Auch bei der Kassenärztlichen Vereinigung Bayerns (KVB) höre man "verstärkt" von Schließungen wegen fehlender Schutzausrüstung, bestätigt KVB-Sprecher Axel Heise. "Der Mangel wird von Tag zu Tag größer." Um wie viele Praxen es sich handelt, werde aktuell ermittelt, sagt Heise und betont, man habe es mit einer "absoluten Ausnahmesituation" zu tun, in der die medizinische Versorgung "weder ambulant noch stationär im gewohnten Maße für die Patienten bereitstehen" könne.

 

Kein Zwang für Mediziner

 

Solange keine Schutzausrüstung in ausreichendem Maße geliefert wird, so Heise weiter, könne die KVB keinen Arzt zwingen zu behandeln.
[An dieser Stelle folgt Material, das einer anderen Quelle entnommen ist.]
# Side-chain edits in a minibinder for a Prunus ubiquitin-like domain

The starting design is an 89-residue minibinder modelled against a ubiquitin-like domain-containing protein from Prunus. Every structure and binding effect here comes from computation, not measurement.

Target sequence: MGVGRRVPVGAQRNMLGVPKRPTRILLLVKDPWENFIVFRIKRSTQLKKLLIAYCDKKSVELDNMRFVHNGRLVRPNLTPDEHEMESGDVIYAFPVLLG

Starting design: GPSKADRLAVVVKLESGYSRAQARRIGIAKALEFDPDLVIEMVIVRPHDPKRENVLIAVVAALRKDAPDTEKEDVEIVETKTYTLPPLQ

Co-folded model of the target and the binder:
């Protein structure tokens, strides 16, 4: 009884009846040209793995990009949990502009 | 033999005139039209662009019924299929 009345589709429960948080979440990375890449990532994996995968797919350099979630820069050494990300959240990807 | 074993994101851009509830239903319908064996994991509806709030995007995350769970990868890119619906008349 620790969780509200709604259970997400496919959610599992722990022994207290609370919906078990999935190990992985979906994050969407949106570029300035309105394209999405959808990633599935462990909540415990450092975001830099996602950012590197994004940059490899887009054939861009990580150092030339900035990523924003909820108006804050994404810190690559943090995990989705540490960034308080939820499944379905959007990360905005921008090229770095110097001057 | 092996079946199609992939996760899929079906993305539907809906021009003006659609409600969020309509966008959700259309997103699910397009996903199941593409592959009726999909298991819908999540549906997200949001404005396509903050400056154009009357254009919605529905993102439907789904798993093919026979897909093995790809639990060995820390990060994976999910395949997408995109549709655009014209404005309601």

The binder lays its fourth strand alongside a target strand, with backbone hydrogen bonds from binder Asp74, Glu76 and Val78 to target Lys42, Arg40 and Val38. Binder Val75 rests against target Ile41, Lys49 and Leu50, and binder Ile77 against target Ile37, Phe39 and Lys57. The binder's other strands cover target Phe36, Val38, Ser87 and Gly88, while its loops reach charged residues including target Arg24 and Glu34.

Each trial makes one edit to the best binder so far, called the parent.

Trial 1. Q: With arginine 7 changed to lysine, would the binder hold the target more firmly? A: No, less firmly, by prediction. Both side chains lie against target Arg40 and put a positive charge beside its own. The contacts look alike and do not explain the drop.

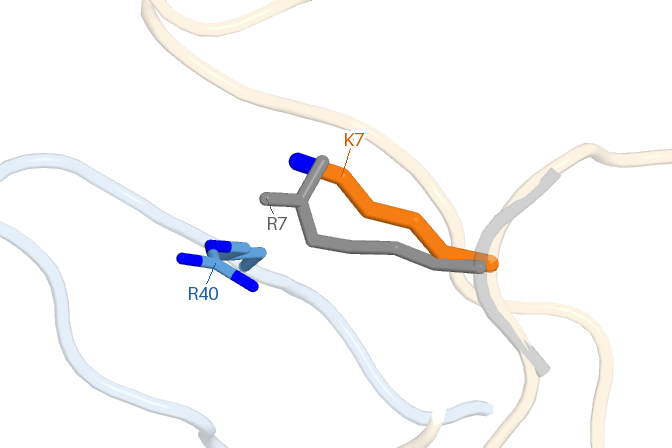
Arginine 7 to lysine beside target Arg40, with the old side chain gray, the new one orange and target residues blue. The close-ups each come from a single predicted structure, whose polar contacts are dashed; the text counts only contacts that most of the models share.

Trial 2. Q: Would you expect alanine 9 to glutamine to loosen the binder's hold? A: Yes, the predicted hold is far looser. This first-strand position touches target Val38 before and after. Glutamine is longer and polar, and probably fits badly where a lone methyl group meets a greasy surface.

Sollte sich der Mediziner nämlich mit dem Coronavirus infizieren, falle er zur Behandlung der Patienten aus, weil er vom Gesundheitsamt unter Quarantäne gestellt würde.

Von den zehn Millionen Atemschutzmasken, die Bundesgesundheitsminister Jens Spahn angekündigt hat, ist bei der KVB laut Heise noch keine angekommen. Man hoffe, dass sich das bald ändert. "Ob Praxen großflächig schließen werden, hängt sehr stark an dieser Frage." Unterdessen berichtet das Nachrichtenmagazin Der Spiegel, wegen einer Panne bei einer Lieferung aus Kenia seien sechs Millionen Corona-Schutzmasken plötzlich spurlos verschwunden.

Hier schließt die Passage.